ОТЕЦ. Меня не убили тогда фашисты, а у них было полное право
это сделать. Меня не убили потом - ни друзья-писатели, ни лучшая в мире власть
рабочих и крестьян... Неужели меня убило время? Эта черта без цвета и запаха.
СЫН. Я уверен - явленное слово не исчезает бесследно. (берет со стола газетную заметку) Лондон,
14 июля 1979 года. Девять месяцев назад у писателя Анатолия Кузнецова произошел
сердечный приступ. Он по-видимому подвергся вторичному припадку в среду. Его
перевезли в больницу, но он умер еще в пути... (кладет бумагу на стол) Просто сон? Сон, от которого не просыпаются?

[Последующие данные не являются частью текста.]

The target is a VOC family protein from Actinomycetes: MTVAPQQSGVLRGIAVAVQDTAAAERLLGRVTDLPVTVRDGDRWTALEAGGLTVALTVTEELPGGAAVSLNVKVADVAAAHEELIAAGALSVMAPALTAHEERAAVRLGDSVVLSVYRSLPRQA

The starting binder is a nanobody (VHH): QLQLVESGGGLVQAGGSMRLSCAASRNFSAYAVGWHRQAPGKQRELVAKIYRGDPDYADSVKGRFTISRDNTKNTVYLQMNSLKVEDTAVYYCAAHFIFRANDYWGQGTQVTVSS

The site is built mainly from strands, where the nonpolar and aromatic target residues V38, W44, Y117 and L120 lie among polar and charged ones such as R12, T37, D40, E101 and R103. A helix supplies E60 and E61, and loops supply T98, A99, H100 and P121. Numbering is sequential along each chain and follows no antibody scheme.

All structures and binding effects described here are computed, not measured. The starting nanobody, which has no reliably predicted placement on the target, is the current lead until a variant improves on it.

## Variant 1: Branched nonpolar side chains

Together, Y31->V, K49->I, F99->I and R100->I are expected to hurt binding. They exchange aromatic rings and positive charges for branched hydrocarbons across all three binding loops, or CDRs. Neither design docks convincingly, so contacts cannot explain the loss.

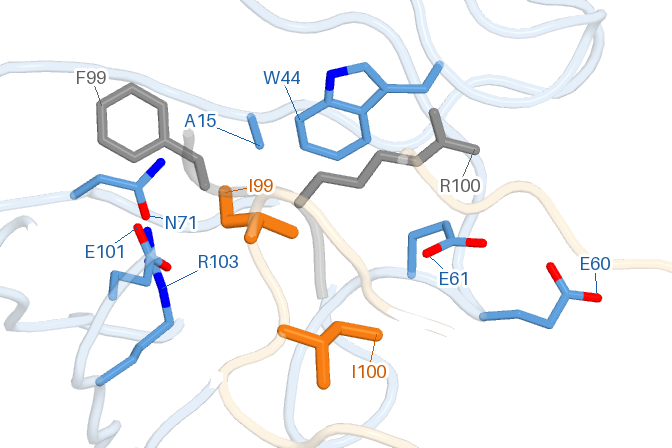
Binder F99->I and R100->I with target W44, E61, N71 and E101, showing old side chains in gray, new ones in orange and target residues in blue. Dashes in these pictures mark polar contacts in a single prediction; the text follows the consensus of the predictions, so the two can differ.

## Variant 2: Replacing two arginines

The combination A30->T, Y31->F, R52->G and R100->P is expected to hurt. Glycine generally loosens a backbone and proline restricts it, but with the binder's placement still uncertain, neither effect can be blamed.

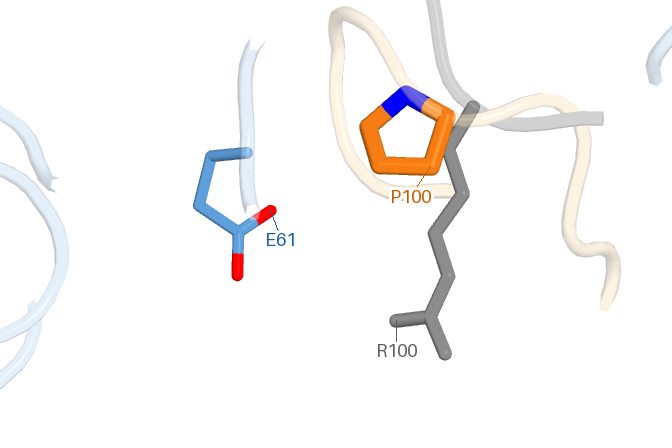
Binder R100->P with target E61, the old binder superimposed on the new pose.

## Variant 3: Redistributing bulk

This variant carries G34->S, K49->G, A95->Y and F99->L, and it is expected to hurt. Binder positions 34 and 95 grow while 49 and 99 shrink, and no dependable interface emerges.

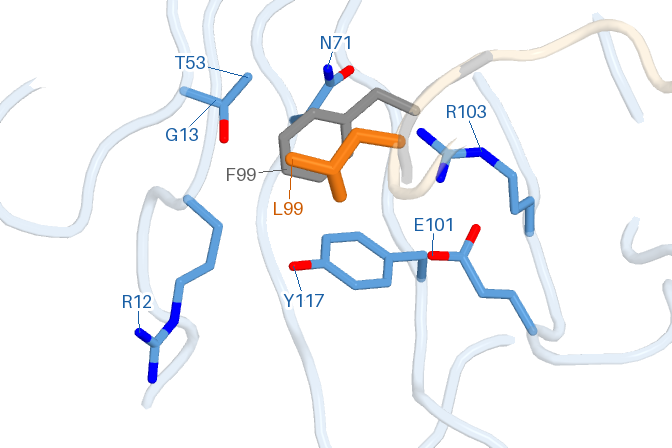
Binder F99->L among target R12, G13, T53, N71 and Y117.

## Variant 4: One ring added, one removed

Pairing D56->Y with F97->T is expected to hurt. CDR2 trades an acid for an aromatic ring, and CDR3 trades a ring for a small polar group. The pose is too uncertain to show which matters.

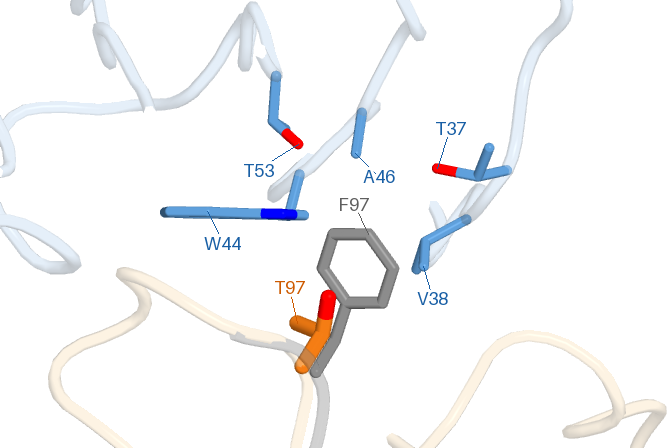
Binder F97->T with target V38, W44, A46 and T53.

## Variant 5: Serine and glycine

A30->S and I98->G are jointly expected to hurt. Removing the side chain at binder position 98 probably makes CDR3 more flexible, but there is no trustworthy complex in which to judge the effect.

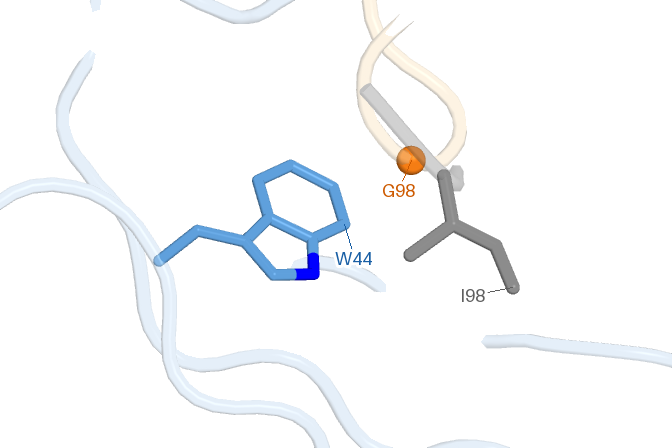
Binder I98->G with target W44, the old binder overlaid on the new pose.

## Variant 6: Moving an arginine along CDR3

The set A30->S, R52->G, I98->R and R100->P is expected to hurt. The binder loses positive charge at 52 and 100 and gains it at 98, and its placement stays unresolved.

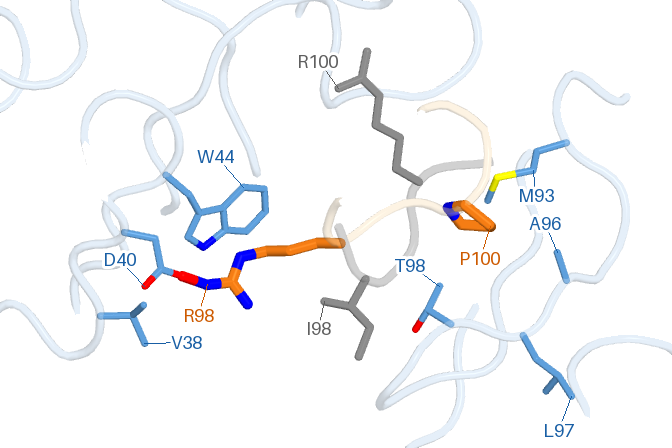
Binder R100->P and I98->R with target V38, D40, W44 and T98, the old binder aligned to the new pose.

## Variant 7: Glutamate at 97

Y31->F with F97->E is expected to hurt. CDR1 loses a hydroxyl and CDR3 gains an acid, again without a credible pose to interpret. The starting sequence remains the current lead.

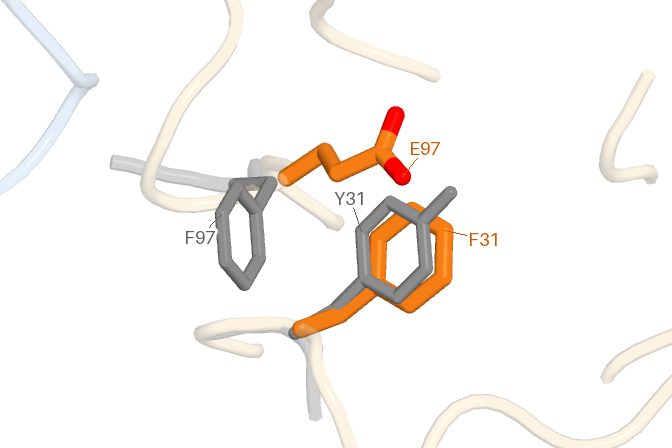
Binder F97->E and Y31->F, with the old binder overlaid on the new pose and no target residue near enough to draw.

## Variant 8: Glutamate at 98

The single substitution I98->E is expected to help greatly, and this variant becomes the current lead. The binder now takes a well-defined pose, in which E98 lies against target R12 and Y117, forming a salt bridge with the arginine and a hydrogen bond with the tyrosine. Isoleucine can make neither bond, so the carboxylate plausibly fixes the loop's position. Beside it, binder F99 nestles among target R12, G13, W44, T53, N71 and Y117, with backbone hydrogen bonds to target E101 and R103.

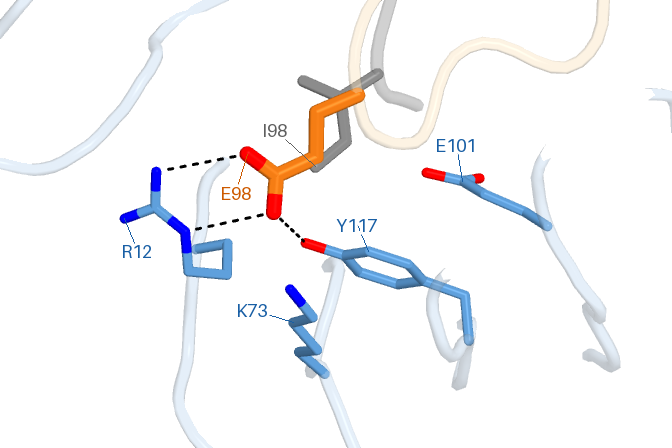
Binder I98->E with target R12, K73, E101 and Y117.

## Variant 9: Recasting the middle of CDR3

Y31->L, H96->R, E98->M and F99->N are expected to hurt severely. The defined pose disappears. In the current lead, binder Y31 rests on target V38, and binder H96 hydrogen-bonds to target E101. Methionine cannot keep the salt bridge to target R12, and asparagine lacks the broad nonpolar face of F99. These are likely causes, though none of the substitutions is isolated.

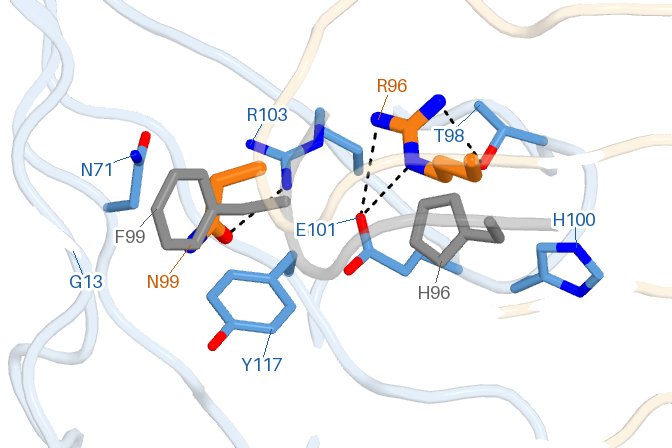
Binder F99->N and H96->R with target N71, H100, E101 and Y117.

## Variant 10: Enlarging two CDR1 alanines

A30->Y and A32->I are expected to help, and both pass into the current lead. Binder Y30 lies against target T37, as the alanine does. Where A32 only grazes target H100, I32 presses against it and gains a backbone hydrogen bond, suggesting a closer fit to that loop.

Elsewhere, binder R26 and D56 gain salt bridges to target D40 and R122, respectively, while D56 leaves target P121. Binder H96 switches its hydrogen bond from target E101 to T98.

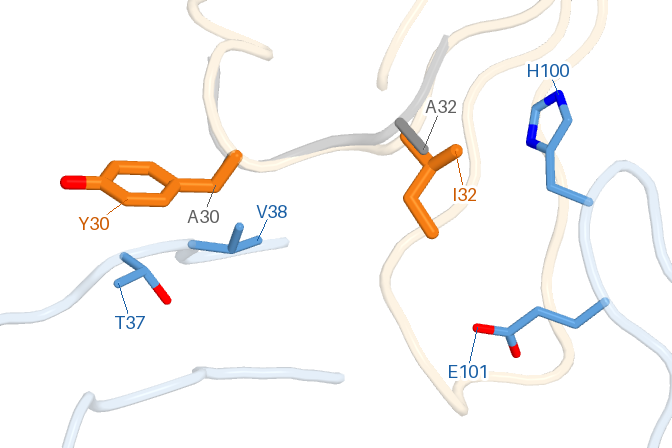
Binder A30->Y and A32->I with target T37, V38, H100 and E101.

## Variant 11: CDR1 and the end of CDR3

Помнишь, ты два раза обманул смерть. В третий раз она оказалась проворнее
врачей.
ОТЕЦ. Смерть? Неправда! Я любил жизнь! Я хотел жить долго! И
потому никогда не соответствовал идеалу. Отчего-то мне хотелось верить, что она
обещала мне шанс...
СЫН. Надеюсь, что ты дописал, как хотел, и оплатил все свои
долги... Интересно, что теперь ты ТАМ видишь?
Возвращаются
Иван Ильич и Платонов, достают водку разливают ее по стаканам. На экране
появляется портрет Анатолия Кузнецова.
И.И. Давай дюбнем за всех за нас.
Пьют, не
чокаясь. Медленно в тишине заснет свет.
В пьесе
использованы тексты Анатолия Кузнецова: роман-документ “Бабий Яр”, рассказ
“Артист миманса”, беседы на радио “Свобода”, газетные сообщения тех лет.